Collection entries:
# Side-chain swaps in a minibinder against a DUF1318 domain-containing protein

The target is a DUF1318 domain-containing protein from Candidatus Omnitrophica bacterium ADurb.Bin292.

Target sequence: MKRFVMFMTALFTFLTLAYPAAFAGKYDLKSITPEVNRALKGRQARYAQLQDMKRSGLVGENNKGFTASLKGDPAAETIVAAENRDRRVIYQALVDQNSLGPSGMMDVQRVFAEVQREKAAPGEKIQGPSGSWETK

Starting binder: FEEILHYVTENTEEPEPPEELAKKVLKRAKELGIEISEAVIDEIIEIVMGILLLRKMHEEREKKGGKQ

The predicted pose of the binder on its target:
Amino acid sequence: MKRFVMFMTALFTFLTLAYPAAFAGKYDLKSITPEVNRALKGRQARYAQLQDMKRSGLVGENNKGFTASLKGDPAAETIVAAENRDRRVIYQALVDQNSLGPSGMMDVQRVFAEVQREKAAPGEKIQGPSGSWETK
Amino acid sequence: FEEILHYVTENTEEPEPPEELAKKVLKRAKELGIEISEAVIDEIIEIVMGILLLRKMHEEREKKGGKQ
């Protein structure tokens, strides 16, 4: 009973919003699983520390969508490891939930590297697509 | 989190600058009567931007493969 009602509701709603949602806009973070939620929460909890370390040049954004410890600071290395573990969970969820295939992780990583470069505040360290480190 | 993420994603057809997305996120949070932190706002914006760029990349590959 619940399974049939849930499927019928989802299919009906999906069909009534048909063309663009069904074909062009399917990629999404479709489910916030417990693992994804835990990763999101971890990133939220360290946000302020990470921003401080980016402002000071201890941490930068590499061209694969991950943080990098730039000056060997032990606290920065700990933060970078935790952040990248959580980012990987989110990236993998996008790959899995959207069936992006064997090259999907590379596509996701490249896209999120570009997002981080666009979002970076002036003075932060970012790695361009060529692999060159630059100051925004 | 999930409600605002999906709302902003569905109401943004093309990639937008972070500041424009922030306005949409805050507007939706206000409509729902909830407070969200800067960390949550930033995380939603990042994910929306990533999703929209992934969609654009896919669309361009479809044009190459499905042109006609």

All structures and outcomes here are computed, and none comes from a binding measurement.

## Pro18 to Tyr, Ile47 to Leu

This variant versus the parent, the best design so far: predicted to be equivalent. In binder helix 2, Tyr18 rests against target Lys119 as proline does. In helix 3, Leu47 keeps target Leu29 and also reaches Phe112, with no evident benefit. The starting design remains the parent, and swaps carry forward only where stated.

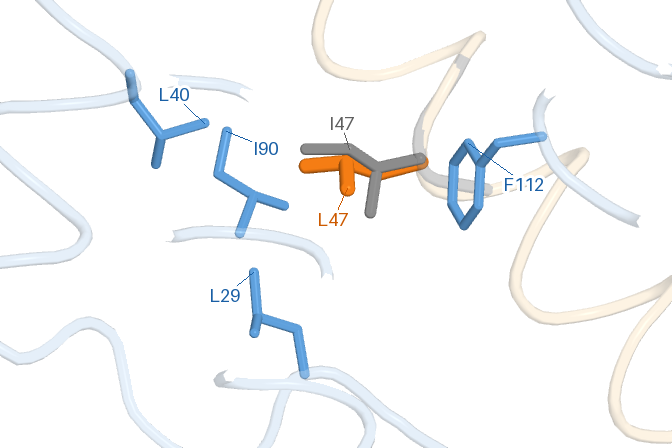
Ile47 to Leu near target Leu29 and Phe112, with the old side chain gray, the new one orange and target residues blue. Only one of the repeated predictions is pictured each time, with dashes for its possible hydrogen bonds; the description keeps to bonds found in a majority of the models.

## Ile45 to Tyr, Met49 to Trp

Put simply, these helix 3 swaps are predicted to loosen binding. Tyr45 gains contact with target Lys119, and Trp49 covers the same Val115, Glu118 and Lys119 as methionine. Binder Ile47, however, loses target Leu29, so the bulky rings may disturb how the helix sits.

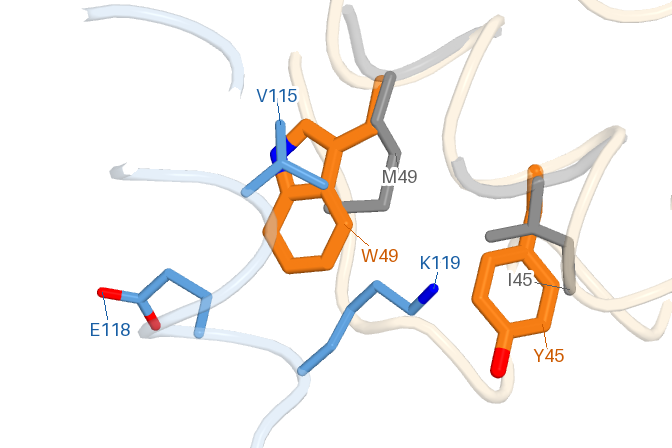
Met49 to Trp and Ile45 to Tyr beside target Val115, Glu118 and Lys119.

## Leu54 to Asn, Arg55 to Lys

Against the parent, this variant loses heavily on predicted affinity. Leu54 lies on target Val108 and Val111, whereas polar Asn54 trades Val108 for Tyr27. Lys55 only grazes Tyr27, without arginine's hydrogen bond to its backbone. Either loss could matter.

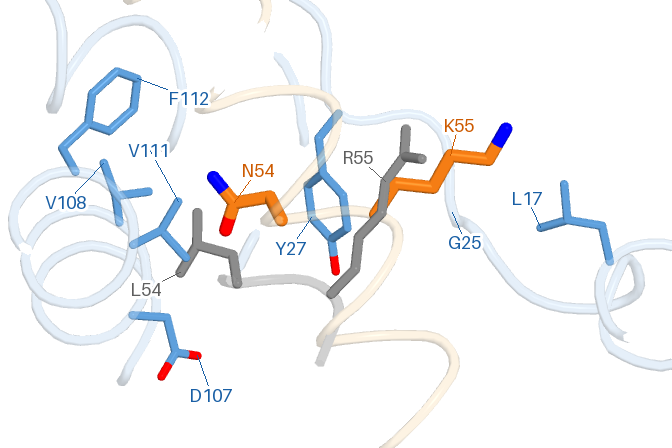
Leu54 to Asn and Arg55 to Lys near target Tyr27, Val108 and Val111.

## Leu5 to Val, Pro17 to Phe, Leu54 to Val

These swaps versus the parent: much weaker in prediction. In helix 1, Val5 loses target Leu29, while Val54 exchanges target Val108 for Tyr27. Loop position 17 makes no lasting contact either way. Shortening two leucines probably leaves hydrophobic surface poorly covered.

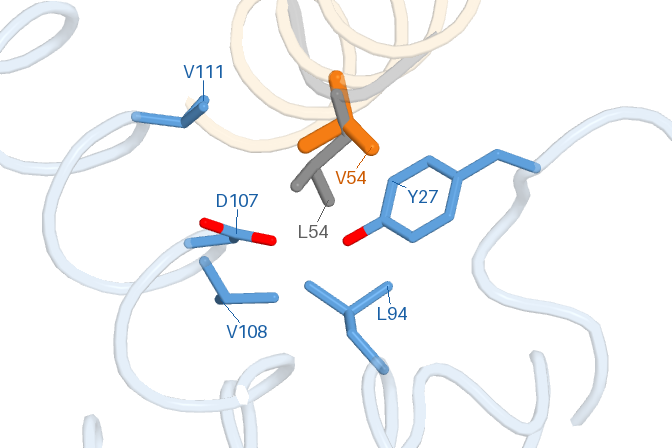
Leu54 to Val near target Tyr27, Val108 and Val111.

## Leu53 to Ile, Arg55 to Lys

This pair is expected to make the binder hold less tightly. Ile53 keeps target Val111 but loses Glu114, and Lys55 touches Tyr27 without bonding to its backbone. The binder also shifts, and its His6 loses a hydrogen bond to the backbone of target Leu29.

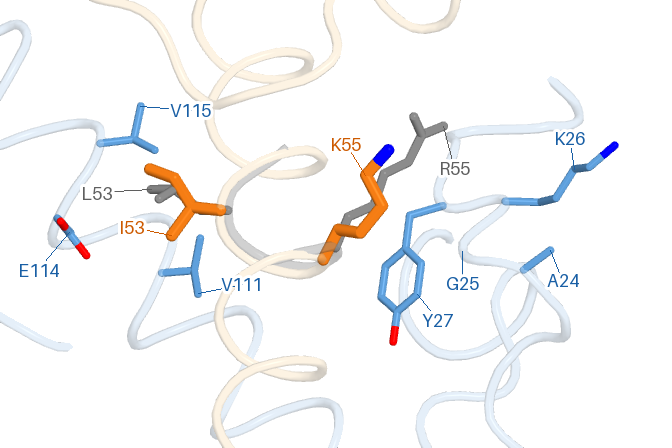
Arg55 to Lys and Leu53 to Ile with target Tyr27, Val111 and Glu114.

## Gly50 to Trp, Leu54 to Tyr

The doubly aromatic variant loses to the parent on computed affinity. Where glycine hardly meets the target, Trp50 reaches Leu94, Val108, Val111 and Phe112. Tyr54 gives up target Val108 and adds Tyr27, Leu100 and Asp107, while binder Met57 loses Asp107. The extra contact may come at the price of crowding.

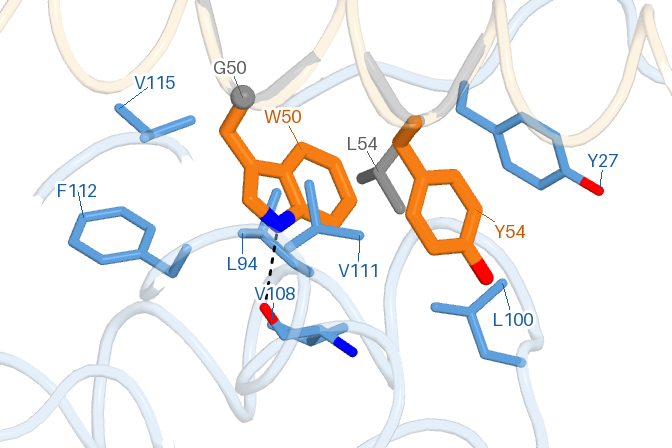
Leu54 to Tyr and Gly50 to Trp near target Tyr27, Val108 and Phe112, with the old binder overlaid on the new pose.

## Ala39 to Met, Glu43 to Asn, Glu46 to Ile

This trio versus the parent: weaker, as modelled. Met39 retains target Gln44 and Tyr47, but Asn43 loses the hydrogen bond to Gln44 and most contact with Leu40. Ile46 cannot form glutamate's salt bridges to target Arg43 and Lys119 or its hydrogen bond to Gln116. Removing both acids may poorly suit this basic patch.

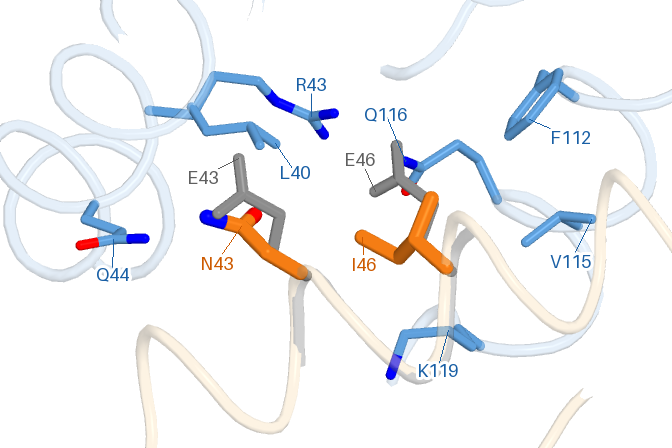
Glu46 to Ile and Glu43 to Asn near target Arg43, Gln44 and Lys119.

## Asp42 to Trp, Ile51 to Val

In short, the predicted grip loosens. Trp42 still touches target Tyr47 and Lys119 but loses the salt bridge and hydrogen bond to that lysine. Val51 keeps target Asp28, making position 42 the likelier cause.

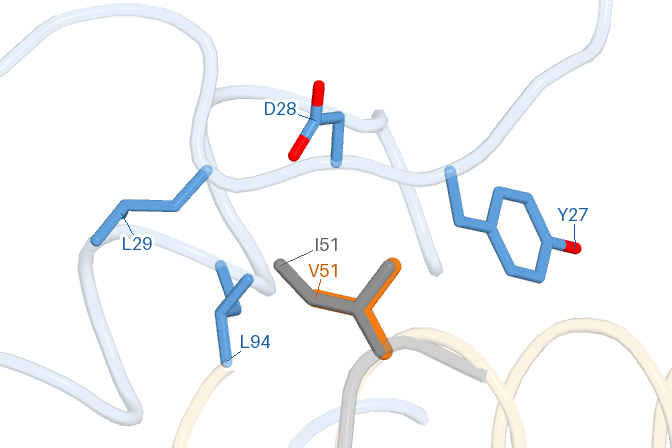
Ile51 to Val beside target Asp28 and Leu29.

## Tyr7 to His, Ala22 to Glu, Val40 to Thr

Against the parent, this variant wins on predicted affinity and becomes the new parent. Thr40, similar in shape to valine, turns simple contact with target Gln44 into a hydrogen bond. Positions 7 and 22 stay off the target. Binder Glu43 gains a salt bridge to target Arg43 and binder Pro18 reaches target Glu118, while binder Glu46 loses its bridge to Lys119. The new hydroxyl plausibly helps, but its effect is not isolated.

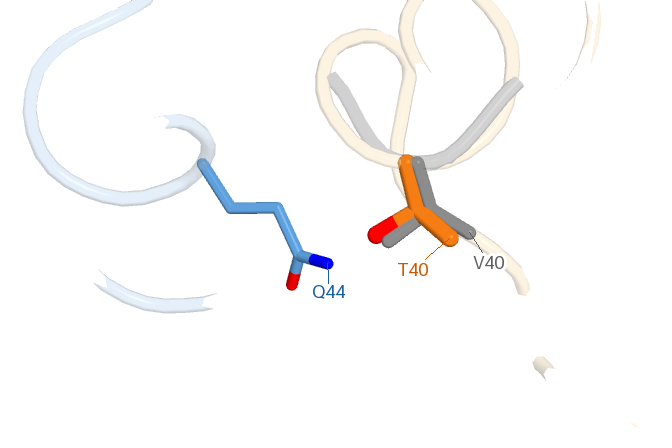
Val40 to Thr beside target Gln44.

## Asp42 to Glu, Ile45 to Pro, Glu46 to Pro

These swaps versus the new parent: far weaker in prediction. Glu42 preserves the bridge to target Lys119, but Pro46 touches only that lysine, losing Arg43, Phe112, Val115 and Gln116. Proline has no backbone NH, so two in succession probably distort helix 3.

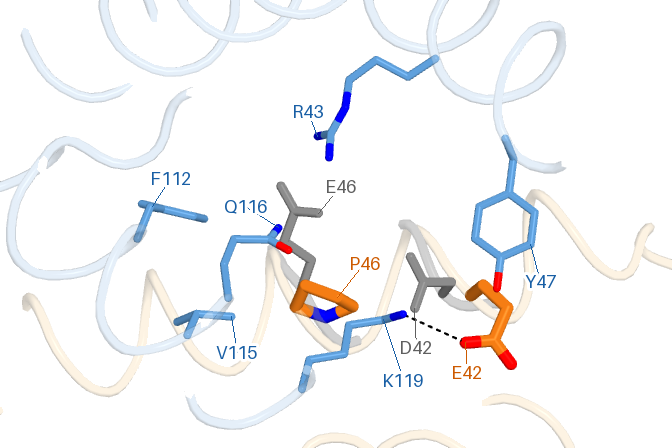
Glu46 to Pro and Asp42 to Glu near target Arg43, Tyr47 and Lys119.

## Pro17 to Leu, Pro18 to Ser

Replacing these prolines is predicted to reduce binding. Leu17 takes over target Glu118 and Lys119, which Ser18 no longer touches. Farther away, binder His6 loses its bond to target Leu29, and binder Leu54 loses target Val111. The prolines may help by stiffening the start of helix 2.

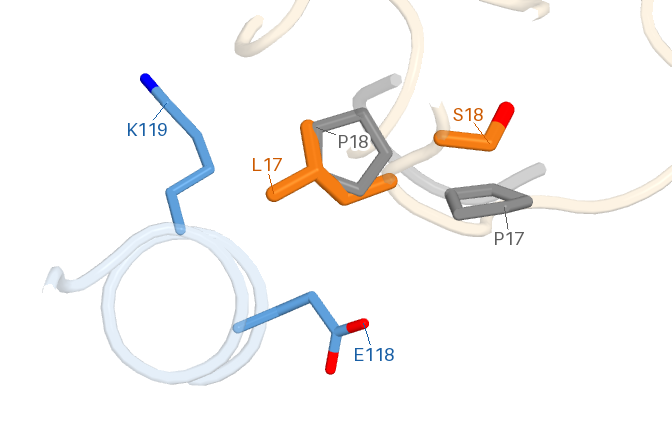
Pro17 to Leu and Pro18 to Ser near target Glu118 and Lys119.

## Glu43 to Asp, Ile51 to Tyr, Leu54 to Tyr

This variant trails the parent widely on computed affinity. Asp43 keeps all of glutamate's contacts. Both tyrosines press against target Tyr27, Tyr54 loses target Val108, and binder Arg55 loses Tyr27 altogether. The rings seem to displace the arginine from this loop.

- _WORK INSTRUCTION_:
Scan the entries above and copy each line where "containing" occurs.

- _SOLUTION FOR THIS TASK_:
# Side-chain swaps in a minibinder against a DUF1318 domain-containing protein
The target is a DUF1318 domain-containing protein from Candidatus Omnitrophica bacterium ADurb.Bin292.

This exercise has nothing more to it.